Extracted records:
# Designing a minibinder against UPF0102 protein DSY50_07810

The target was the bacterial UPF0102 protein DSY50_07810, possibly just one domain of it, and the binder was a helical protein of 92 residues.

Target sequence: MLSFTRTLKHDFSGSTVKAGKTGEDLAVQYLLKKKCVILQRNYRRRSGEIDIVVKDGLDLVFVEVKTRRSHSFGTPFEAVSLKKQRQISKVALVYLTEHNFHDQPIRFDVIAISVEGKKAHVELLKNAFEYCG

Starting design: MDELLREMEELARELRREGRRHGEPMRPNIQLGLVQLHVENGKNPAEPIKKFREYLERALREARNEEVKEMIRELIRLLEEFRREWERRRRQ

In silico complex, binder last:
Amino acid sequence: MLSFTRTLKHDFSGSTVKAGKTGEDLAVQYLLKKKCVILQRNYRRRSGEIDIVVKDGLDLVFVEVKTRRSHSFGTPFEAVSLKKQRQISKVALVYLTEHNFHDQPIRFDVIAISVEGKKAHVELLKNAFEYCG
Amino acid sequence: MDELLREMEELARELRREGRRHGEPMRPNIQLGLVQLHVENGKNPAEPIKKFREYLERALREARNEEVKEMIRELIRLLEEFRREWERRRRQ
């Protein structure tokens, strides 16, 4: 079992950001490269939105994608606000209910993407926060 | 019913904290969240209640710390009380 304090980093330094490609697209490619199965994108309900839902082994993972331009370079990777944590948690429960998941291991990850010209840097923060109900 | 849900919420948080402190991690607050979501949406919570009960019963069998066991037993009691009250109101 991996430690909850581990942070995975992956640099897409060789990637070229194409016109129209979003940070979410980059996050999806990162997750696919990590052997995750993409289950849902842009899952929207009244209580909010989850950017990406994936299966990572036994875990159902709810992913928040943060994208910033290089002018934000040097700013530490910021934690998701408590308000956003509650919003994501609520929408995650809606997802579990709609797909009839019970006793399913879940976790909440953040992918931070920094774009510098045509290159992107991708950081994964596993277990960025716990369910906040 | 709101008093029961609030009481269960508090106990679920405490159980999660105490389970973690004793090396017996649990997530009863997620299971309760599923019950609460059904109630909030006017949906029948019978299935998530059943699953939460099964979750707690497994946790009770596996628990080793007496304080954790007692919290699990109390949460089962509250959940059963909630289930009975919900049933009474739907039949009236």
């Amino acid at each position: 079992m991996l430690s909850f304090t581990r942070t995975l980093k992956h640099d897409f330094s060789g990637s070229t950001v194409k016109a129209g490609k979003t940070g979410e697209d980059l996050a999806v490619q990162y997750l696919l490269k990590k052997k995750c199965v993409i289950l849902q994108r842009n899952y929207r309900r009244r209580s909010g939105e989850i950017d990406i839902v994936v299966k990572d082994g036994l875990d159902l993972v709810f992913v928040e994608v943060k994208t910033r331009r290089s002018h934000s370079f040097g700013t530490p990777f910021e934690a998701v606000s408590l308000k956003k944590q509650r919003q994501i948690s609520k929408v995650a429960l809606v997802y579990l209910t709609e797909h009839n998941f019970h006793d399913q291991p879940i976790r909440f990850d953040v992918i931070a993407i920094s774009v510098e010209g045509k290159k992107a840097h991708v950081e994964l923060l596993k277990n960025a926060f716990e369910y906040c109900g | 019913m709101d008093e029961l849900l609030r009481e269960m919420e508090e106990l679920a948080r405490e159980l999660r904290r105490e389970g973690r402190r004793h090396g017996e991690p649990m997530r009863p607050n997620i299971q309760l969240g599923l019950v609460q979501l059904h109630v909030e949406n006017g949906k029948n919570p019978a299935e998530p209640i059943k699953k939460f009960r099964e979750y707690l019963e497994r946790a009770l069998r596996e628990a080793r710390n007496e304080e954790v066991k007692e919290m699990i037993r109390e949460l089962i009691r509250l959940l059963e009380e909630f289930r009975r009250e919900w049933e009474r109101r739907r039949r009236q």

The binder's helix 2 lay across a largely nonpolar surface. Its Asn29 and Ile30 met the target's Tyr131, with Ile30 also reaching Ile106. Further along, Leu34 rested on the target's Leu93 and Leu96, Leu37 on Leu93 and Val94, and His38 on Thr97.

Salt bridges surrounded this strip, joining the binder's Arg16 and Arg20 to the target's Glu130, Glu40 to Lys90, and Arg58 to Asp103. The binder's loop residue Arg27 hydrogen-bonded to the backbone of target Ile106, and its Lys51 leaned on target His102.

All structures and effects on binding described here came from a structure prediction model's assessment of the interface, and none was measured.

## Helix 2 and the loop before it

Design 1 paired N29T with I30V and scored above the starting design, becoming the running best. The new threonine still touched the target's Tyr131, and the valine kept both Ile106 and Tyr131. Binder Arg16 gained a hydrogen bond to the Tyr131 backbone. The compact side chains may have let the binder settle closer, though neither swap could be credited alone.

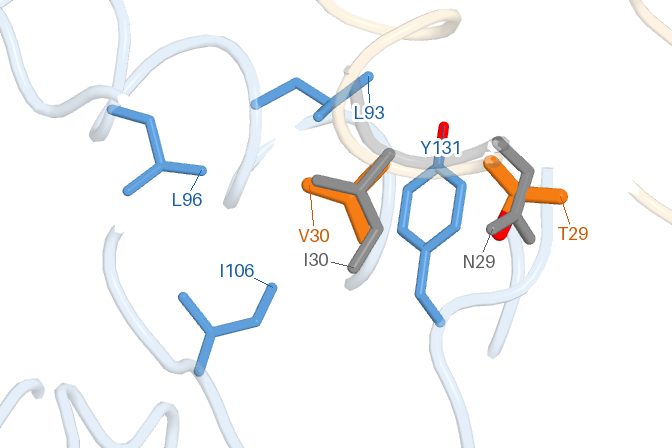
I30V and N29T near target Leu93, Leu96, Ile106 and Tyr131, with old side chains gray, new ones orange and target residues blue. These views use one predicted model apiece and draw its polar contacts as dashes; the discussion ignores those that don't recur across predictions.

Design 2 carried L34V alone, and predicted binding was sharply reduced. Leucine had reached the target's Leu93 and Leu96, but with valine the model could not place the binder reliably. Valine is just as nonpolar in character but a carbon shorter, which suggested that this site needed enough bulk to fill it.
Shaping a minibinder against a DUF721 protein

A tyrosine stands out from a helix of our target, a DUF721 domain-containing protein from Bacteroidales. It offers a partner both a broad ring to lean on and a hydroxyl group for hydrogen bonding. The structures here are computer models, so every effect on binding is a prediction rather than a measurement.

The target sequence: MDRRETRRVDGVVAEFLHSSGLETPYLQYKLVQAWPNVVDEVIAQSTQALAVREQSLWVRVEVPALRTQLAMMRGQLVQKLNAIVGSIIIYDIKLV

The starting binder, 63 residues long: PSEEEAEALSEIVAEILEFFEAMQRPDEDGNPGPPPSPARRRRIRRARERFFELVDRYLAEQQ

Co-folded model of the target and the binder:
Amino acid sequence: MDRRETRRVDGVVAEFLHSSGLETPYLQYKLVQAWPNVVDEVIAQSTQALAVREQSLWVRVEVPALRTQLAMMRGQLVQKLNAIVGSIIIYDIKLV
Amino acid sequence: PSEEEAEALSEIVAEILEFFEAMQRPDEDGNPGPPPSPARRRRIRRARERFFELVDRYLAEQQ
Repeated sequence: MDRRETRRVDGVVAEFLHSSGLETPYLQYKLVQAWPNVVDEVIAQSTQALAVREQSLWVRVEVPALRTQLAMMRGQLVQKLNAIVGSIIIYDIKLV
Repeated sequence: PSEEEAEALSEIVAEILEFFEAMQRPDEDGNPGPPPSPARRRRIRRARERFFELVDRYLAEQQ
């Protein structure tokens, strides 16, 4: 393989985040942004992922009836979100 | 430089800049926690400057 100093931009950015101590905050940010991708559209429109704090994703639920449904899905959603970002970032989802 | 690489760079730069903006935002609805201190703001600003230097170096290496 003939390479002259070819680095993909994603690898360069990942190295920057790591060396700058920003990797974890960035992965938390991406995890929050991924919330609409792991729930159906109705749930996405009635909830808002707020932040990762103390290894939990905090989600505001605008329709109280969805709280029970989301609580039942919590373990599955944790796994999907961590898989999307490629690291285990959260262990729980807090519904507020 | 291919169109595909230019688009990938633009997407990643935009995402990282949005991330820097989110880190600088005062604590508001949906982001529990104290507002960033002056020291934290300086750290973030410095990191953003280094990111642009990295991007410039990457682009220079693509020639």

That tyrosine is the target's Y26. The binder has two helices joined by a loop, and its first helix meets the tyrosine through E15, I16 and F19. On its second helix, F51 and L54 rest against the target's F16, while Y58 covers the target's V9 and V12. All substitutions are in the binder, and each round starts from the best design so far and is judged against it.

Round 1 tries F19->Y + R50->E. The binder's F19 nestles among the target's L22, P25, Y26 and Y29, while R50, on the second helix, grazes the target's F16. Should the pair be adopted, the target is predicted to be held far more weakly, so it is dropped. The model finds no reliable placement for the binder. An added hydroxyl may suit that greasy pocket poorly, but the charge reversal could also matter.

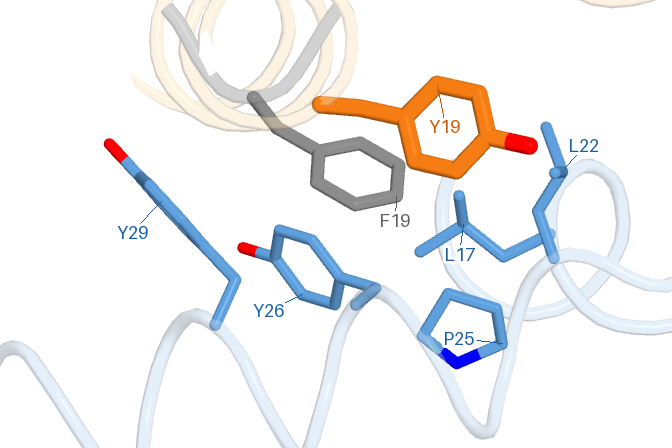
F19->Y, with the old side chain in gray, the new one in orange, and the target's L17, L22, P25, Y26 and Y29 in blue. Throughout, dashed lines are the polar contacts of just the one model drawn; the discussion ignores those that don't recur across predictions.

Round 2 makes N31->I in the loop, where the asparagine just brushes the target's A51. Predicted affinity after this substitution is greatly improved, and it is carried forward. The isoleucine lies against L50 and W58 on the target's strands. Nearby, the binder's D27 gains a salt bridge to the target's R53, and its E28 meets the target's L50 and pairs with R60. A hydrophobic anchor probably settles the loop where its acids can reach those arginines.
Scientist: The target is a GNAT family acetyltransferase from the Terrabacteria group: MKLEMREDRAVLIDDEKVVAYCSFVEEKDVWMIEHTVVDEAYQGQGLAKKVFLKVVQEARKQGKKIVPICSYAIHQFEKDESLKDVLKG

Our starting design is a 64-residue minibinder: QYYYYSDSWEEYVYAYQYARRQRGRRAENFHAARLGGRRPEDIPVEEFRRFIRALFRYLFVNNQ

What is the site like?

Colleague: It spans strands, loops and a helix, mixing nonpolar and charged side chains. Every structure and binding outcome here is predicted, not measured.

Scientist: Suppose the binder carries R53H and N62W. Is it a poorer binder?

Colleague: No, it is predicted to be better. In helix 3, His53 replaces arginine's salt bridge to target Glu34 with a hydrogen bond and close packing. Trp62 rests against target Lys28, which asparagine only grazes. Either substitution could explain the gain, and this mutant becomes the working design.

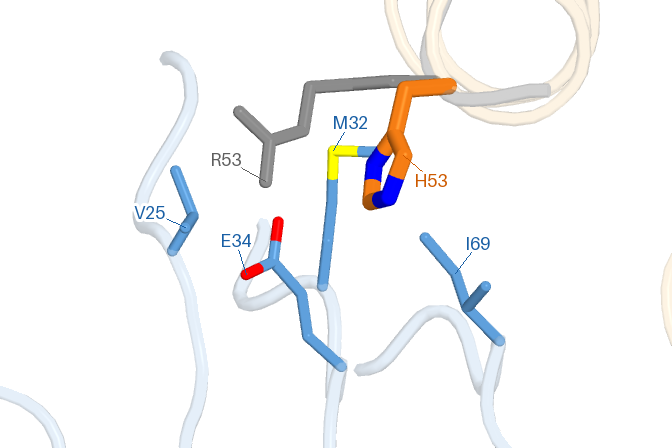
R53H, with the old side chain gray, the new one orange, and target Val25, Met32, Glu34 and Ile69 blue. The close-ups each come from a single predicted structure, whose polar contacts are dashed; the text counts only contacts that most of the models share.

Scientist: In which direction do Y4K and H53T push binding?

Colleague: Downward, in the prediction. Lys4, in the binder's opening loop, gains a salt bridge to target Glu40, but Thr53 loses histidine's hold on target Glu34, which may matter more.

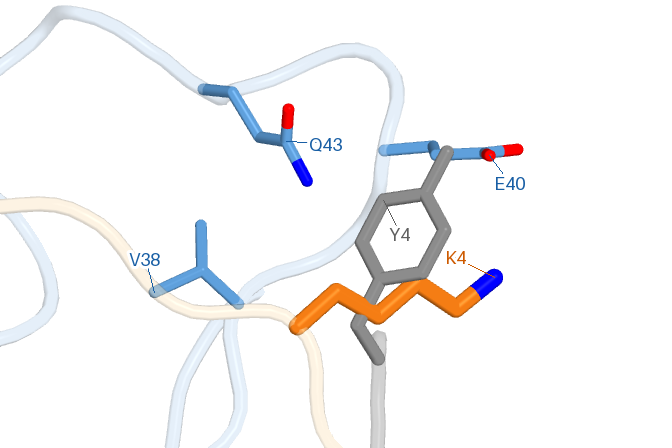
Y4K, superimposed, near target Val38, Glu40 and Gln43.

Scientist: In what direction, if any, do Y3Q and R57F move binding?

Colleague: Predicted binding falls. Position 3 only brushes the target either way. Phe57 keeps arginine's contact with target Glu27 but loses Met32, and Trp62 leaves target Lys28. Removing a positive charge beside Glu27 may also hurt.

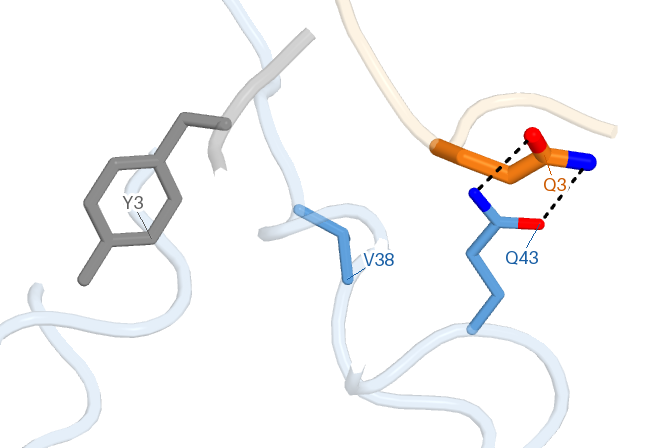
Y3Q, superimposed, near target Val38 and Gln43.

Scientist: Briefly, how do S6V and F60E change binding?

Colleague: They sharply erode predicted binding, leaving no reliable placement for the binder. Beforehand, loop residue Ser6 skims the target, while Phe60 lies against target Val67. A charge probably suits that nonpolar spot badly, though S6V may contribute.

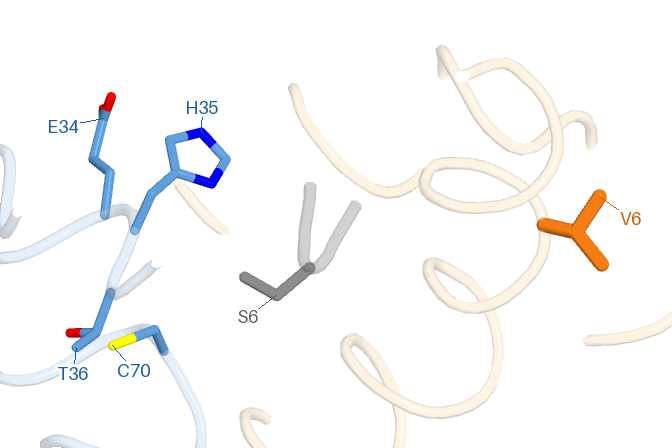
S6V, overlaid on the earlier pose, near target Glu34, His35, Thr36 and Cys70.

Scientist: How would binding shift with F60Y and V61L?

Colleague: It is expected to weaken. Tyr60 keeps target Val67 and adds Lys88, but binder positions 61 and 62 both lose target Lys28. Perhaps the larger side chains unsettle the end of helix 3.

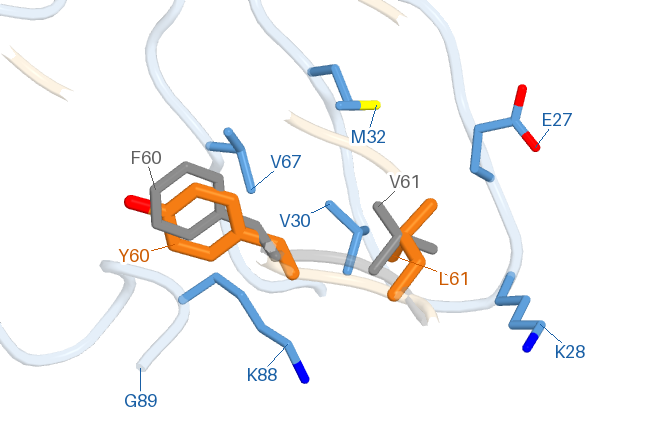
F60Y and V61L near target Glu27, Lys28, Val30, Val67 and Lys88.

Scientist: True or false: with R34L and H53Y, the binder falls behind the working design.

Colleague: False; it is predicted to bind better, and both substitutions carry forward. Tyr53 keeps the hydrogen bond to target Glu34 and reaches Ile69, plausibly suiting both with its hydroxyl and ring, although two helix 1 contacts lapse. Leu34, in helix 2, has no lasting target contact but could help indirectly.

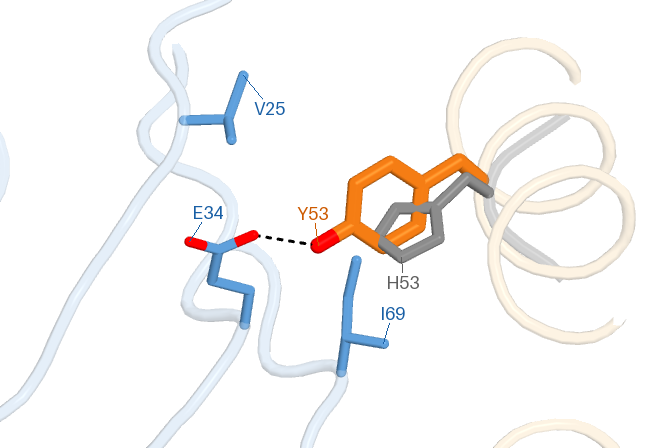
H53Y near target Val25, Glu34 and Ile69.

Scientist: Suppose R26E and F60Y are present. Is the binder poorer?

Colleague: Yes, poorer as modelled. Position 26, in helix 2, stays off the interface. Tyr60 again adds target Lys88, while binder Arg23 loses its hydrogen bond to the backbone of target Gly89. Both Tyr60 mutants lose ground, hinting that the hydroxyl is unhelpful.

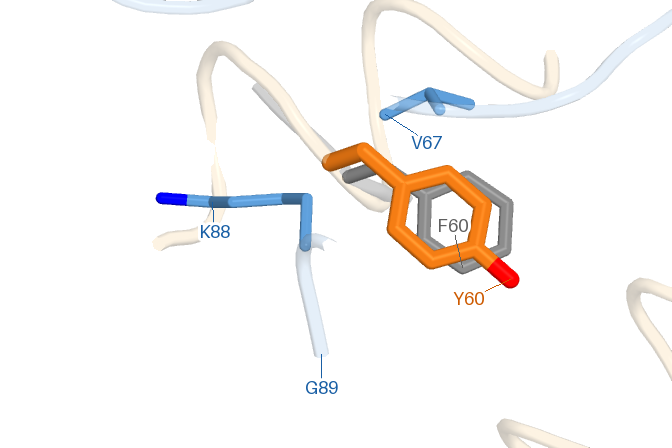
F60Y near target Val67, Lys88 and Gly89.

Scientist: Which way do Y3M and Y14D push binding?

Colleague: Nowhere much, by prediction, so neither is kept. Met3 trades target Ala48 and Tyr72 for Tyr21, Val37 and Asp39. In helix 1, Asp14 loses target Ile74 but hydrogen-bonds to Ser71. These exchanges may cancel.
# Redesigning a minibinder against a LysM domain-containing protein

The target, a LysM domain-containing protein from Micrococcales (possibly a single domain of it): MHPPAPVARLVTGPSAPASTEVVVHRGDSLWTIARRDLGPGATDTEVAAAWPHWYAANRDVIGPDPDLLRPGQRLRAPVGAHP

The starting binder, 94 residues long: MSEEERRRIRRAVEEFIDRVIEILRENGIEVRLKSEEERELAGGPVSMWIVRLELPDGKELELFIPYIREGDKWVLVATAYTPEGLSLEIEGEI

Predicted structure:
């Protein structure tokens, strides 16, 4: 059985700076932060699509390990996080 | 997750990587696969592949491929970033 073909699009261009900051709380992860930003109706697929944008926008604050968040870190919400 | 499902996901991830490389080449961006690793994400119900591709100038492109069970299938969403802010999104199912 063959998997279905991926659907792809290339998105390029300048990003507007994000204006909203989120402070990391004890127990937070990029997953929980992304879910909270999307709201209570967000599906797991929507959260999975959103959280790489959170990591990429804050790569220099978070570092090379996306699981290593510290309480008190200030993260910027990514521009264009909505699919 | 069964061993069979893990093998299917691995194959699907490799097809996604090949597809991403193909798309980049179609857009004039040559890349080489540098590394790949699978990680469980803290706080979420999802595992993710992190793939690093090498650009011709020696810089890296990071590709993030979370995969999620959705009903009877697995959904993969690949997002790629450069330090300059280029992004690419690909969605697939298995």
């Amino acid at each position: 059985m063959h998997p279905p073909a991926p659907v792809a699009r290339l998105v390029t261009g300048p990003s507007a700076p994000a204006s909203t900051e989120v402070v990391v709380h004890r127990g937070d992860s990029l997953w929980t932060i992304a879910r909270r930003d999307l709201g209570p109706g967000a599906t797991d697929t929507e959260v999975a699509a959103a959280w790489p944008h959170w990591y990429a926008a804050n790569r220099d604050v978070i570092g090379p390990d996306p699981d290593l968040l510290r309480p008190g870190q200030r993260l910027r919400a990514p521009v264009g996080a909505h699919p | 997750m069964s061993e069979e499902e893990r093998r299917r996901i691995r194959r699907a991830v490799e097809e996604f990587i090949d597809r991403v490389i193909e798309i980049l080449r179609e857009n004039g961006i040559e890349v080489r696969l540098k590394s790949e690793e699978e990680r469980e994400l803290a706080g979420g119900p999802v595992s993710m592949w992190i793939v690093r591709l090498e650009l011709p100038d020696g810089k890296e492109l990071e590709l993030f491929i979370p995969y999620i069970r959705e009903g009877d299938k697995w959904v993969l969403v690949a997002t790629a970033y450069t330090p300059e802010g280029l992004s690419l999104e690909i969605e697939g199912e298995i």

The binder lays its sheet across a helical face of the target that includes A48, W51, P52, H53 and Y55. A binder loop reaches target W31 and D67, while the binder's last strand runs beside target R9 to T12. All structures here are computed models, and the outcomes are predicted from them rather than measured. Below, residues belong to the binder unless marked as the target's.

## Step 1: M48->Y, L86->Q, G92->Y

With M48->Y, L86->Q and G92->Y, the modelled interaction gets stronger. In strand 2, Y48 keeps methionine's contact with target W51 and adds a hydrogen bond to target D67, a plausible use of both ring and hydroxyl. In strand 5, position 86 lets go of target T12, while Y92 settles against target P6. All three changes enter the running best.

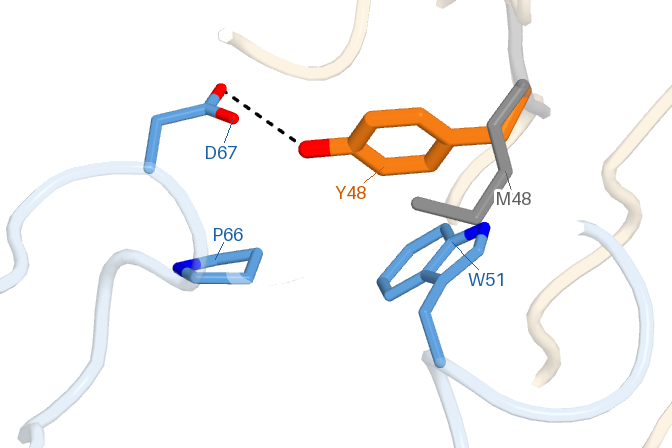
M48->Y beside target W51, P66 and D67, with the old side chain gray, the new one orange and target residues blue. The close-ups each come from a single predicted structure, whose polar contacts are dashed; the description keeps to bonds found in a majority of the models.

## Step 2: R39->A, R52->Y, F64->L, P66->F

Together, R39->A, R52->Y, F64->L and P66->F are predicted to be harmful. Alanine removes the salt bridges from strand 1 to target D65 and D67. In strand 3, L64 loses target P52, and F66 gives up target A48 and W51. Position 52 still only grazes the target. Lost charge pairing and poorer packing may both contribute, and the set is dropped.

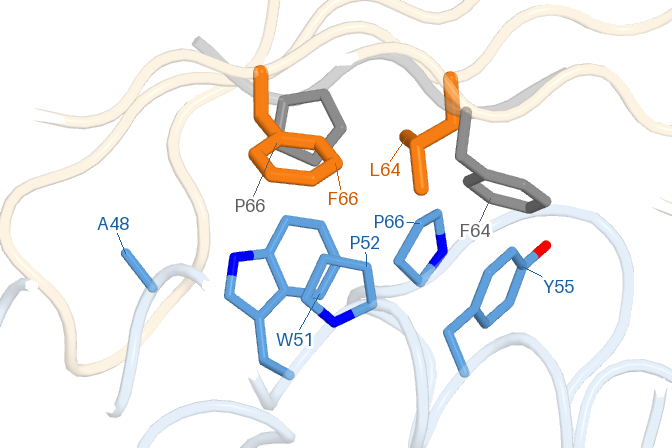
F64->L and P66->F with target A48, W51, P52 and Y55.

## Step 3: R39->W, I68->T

Work instructions:
What belongs in the answer is each line of the data that has the word "neither".

Result of the task:
Design 1 paired N29T with I30V and scored above the starting design, becoming the running best. The new threonine still touched the target's Tyr131, and the valine kept both Ile106 and Tyr131. Binder Arg16 gained a hydrogen bond to the Tyr131 backbone. The compact side chains may have let the binder settle closer, though neither swap could be credited alone.
Colleague: Nowhere much, by prediction, so neither is kept. Met3 trades target Ala48 and Tyr72 for Tyr21, Val37 and Asp39. In helix 1, Asp14 loses target Ile74 but hydrogen-bonds to Ser71. These exchanges may cancel.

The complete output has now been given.